Normal form construction for nearly-integrable systems with dissipation (Q691238)

Nearly integrable Hamiltonian systems can be modeled by a Hamiltonian function as \(H(y,x,t)=h_{00}(y)+\epsilon h_{10}(y,x,t)\) where \(y\in R^\ell\), and \( (x,t)\in T^{\ell+1}\), \(T\) is the torus and \(\epsilon\) is a small parameter. If \(\epsilon=0\) then the system is integrable with frequency \(\omega(y)\equiv \frac{\partial h_{00}(y)}{\partial y}\). For \(\epsilon\neq 0\), the Hamilton equations are \({\dot x}=\omega(y)+\epsilon h_{10,y}(y,x,t),\;{\dot y}=-\epsilon h_{10,x}(y,x,t)\). For a nearly integrable dissipative system, the authors' equations are \({\dot x}=\omega(y)+\epsilon h_{10,y}(y,x,t)+\mu f_{01}(y,x,t),\;{\dot y}=-\epsilon h_{10,x}(y,x,t)+\mu(g_{01}(y,x,t)-\eta)\) where \(\mu\in R_+\) is the dissipative parameter and \(\eta \in R^{\ell}\) is called the drift vector. Here the dissipative term \(\mu\) is assumed to be small. The authors show how to achieve a normal form transformation \((Y,X,t)=\Xi^{(N)}(y,x,t)\) to a suitable order \(N\) such that the system becomes \({\dot X}=\Omega_d (Y)+ h.o.t.,\;{\dot Y}=h.o.t\), where \(\Xi\) is of order not greater than \(N\) as a polynomial in \(\epsilon,\mu\) and \(X=x\), \(Y=y\) when \(\epsilon=\mu=0\). This transformation is possible for \(\omega(y)\) irrational and if \(\eta\) satisfies some compatibility properties. The construction is complicated, but the authors provide good motivation for their work and the exposition is very clear.
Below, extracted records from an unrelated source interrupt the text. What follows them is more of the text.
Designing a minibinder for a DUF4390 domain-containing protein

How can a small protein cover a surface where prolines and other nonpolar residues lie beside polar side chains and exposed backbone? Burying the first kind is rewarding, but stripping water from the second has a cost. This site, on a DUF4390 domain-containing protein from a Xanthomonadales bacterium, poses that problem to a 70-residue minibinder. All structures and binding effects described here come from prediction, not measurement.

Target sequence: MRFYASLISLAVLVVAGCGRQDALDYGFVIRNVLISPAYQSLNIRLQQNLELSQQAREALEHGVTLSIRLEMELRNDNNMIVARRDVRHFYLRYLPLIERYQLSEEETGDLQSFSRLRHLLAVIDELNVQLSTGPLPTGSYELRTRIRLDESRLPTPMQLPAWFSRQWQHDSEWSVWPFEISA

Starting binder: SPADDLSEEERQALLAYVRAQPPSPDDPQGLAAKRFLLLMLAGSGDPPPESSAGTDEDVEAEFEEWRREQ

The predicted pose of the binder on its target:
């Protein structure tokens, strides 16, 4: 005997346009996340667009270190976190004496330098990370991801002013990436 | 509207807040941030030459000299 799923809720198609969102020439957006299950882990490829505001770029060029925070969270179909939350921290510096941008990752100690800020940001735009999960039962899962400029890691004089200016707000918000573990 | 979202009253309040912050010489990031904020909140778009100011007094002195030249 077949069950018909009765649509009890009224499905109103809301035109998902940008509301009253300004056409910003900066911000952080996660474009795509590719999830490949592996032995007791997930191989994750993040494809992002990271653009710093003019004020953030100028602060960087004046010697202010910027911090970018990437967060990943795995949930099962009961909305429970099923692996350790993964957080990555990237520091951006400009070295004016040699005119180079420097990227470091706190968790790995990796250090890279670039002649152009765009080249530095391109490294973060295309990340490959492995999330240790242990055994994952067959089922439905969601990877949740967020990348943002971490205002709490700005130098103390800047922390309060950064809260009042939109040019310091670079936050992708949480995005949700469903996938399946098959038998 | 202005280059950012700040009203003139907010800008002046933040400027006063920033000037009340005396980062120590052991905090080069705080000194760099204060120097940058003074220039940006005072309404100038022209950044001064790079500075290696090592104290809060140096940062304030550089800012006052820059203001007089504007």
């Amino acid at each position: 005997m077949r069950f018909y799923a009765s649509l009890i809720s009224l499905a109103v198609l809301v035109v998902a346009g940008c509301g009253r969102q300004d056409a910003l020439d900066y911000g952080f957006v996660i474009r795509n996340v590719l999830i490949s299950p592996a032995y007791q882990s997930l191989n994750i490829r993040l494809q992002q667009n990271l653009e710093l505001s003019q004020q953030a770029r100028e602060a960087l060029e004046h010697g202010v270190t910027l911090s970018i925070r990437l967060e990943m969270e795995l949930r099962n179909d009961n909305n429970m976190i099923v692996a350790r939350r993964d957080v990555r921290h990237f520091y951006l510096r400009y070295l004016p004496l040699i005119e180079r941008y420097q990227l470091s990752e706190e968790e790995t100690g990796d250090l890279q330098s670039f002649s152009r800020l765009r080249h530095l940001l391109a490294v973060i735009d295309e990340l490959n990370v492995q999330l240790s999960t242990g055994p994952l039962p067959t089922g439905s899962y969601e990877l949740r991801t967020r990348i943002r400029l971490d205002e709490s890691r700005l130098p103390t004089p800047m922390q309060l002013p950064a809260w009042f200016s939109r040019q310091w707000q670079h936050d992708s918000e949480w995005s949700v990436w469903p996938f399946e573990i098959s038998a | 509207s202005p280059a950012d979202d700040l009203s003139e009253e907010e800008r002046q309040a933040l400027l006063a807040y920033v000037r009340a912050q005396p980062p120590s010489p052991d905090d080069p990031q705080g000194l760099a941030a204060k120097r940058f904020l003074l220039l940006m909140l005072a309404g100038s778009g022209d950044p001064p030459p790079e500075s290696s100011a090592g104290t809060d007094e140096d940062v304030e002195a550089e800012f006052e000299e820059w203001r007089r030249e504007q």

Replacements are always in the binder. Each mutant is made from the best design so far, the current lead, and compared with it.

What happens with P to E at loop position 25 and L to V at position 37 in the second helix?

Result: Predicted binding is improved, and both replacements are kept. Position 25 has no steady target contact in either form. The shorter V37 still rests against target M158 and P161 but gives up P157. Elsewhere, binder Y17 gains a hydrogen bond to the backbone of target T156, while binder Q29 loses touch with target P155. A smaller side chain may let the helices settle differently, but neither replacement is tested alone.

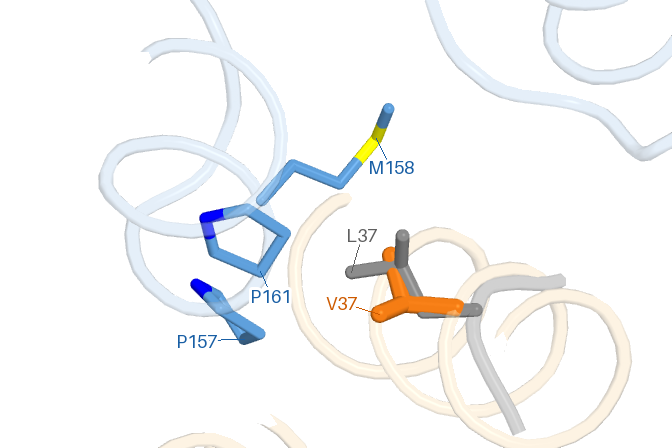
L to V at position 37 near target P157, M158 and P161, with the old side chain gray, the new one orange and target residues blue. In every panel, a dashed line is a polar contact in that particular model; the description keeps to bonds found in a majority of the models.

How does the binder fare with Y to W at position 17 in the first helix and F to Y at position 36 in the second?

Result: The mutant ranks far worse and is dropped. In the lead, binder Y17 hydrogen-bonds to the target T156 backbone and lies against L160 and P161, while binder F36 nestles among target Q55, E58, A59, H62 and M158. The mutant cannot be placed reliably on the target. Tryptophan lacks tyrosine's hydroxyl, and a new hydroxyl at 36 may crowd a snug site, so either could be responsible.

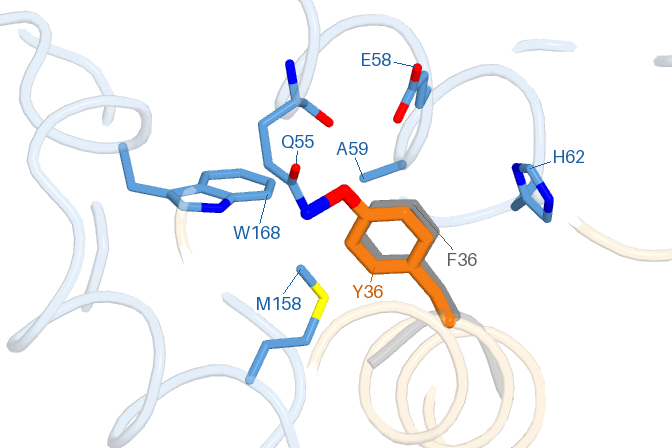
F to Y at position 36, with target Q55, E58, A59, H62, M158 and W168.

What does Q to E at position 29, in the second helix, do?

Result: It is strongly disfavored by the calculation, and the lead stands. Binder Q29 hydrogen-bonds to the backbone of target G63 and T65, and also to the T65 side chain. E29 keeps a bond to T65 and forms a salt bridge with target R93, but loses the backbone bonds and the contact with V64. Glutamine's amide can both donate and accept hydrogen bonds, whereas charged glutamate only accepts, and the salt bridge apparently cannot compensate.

They illustrate their normal form calculation with the example \({\dot x}=y-\mu(\sin(x-t)+\sin(x)),\;{\dot y}=-\epsilon(\sin(x-t)+\sin(x))-\mu(y-\eta)\). They construct the normal form for this example, make a comparison with numerical integration, and determine the region of validity for the normal form.